▸ Work request
Using the entries below, copy exactly each line from the line with "What follows from" up to and including the line with "## Heavy F to H", with every picture left out.

▸ Items from a data source
=== Section Start ===
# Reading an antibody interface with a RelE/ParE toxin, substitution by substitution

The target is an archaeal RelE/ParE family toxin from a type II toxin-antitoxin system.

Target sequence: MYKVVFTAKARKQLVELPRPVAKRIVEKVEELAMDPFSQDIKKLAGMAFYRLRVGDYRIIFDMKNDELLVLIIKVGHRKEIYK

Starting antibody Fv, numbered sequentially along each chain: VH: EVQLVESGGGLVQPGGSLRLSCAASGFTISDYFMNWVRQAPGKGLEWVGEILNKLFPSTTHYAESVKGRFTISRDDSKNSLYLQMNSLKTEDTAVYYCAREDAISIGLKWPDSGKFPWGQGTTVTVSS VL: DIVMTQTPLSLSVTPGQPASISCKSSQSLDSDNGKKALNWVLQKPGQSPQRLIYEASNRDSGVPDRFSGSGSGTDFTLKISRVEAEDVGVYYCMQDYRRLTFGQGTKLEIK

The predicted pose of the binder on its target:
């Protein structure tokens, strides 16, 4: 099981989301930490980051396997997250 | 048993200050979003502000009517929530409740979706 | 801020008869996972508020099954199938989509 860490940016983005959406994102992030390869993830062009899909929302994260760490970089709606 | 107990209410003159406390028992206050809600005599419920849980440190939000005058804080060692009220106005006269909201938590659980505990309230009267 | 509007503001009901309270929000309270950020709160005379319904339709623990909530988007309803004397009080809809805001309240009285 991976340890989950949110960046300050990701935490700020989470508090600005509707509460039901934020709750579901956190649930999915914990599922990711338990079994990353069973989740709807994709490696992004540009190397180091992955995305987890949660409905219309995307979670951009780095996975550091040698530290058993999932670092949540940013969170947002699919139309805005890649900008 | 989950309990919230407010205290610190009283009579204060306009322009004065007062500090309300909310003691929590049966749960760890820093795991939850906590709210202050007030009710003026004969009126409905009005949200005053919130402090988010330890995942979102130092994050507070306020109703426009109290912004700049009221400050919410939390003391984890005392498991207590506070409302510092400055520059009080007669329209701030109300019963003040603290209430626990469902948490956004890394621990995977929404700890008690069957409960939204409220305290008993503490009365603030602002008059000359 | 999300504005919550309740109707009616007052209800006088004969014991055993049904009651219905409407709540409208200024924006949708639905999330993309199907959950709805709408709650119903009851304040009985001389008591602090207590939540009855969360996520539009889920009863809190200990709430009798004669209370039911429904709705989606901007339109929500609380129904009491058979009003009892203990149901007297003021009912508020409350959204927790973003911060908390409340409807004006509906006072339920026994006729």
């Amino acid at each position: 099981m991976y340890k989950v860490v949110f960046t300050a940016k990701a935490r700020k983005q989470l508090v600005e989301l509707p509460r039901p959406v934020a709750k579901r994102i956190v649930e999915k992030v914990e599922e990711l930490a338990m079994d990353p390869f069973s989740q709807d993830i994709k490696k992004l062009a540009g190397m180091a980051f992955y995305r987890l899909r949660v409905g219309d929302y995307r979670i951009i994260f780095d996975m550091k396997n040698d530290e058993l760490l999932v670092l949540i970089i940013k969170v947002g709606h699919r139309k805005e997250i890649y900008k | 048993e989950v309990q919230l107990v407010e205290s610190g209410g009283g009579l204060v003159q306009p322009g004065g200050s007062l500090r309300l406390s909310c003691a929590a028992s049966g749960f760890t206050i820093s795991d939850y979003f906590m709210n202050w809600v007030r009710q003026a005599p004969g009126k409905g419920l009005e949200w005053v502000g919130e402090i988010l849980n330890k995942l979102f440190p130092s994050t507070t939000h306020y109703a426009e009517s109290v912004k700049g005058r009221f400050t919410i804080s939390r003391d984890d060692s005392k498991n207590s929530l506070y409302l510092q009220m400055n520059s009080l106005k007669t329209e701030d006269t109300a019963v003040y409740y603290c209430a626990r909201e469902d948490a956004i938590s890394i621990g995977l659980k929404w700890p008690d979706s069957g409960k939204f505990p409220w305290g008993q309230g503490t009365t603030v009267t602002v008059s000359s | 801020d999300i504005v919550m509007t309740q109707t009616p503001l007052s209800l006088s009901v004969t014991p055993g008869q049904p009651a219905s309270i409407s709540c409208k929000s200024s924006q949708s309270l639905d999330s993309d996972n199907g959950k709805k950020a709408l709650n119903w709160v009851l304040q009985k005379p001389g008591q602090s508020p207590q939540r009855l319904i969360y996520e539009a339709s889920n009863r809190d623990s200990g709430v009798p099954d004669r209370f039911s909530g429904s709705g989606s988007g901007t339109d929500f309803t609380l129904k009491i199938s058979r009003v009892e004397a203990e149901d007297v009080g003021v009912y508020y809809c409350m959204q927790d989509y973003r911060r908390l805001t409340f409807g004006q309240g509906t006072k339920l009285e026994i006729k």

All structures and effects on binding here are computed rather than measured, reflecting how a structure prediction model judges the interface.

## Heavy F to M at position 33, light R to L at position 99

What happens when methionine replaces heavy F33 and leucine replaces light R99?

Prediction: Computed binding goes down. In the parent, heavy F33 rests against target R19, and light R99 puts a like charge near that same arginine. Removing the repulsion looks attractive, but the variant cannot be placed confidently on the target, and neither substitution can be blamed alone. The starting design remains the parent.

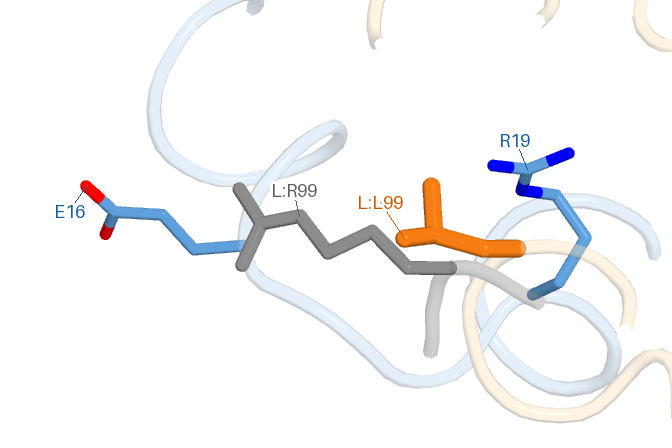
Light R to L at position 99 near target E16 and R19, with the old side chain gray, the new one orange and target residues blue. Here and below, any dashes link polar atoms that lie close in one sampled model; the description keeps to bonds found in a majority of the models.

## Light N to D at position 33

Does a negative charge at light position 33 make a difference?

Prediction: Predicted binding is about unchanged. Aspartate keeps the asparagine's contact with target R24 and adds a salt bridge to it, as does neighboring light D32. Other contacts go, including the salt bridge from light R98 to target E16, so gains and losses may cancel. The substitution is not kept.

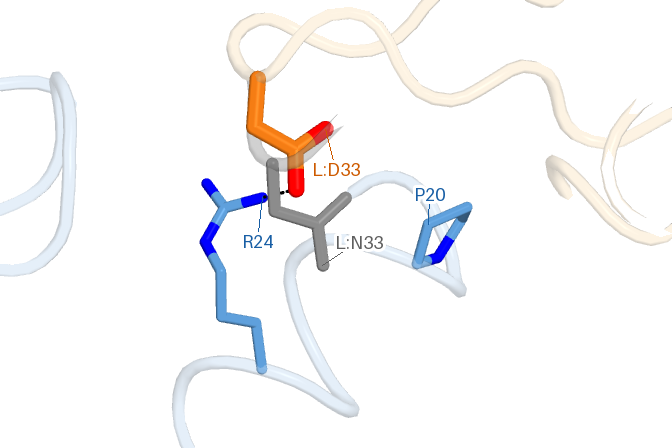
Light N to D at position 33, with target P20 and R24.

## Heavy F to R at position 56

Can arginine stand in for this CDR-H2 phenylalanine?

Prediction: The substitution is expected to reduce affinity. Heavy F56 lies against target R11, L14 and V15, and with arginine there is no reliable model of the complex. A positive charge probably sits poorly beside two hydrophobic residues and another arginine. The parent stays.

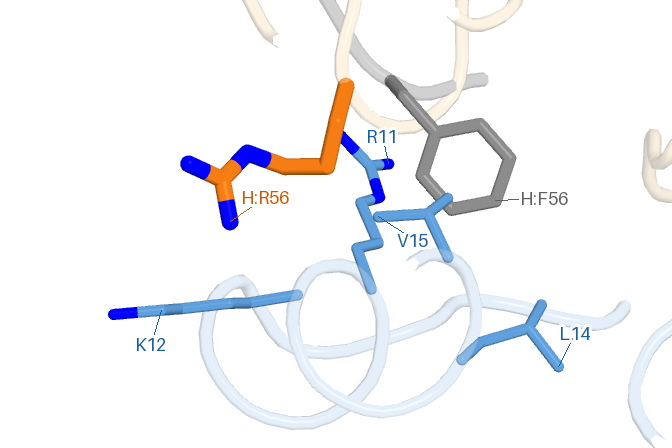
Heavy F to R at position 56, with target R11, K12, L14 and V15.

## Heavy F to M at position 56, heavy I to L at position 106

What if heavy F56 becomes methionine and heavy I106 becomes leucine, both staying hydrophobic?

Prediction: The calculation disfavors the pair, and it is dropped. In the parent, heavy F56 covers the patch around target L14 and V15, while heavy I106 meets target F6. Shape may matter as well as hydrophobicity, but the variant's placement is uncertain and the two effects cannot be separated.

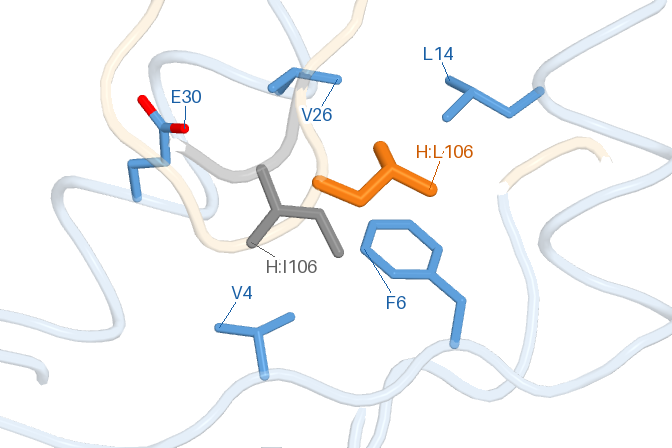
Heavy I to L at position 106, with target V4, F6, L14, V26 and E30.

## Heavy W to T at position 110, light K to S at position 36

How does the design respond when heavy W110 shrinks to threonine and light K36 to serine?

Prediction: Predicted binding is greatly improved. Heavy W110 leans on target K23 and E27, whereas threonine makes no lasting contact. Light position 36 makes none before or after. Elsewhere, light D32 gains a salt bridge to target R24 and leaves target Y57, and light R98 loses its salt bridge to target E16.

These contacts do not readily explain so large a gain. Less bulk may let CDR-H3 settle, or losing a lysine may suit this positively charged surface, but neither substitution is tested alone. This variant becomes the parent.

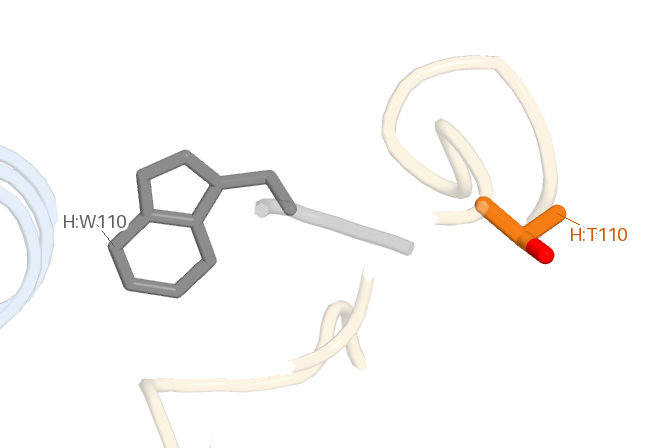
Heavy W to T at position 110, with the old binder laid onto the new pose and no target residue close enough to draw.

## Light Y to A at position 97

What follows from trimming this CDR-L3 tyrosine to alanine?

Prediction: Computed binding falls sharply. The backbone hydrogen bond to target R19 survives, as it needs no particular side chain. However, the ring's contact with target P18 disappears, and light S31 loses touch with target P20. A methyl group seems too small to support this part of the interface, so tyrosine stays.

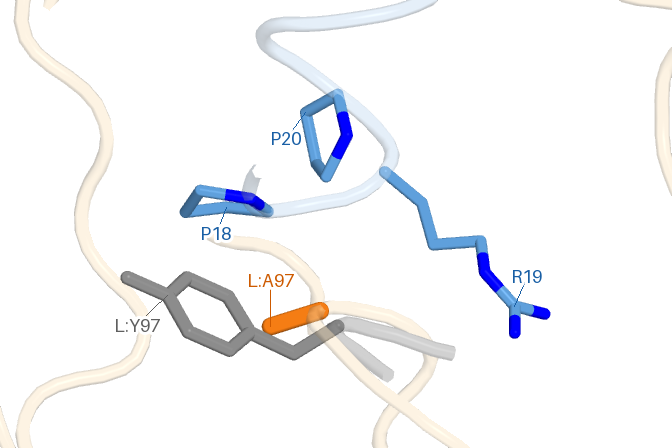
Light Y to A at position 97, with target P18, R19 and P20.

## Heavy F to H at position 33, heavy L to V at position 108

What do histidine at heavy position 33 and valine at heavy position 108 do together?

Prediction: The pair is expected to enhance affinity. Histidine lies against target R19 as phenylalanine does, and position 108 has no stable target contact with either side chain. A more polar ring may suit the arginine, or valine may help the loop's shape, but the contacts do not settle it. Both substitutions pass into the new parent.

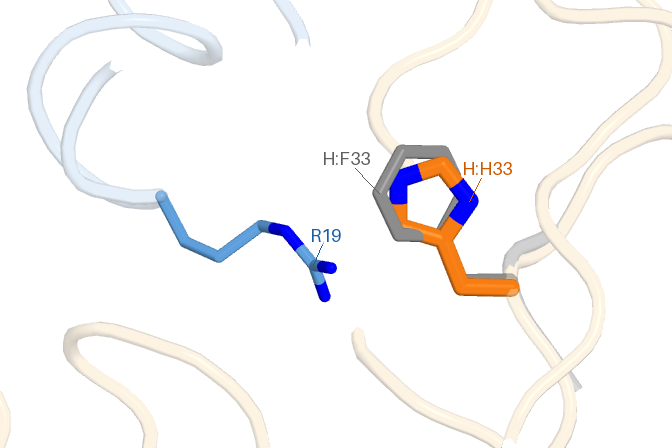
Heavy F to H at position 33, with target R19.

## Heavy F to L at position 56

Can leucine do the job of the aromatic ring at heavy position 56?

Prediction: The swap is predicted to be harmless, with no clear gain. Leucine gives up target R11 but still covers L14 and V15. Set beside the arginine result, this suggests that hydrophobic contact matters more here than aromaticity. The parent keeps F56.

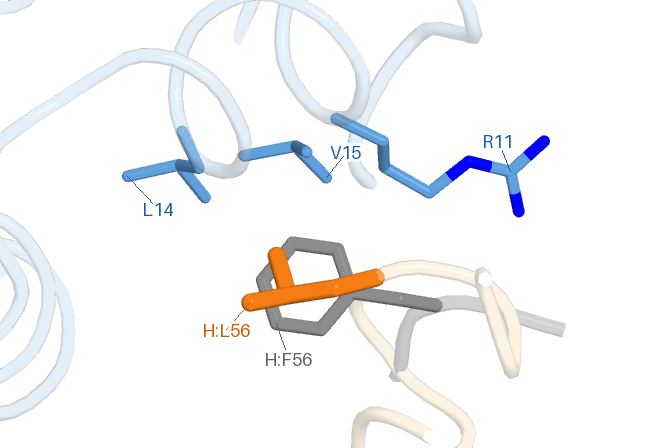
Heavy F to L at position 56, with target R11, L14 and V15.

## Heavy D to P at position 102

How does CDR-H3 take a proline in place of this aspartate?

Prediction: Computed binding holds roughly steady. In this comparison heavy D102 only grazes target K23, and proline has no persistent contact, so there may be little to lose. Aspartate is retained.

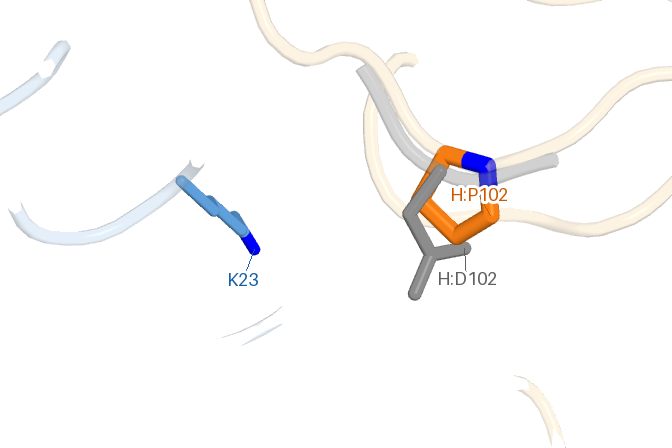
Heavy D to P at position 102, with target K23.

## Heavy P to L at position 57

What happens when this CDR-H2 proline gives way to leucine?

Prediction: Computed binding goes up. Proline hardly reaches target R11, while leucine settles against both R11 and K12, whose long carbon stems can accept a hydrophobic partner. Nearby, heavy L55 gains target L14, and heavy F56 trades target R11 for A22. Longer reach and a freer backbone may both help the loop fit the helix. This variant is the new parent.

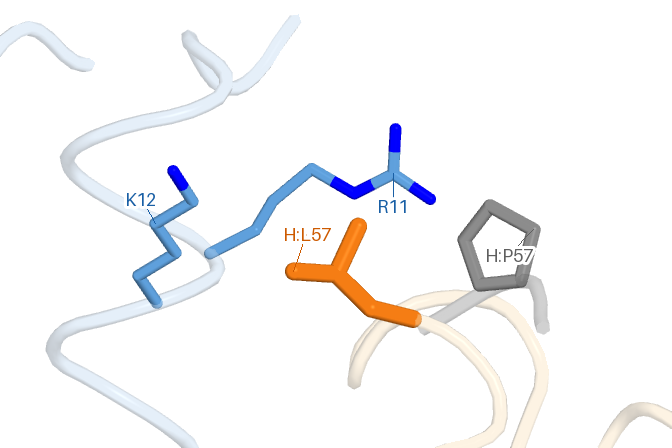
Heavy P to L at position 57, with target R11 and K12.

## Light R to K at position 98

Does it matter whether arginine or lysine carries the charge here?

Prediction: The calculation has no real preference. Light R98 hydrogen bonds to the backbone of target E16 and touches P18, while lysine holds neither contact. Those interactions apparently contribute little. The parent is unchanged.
=== Section End ===
▸ Output below
What follows from trimming this CDR-L3 tyrosine to alanine?

Prediction: Computed binding falls sharply. The backbone hydrogen bond to target R19 survives, as it needs no particular side chain. However, the ring's contact with target P18 disappears, and light S31 loses touch with target P20. A methyl group seems too small to support this part of the interface, so tyrosine stays.

Light Y to A at position 97, with target P18, R19 and P20.

## Heavy F to H at position 33, heavy L to V at position 108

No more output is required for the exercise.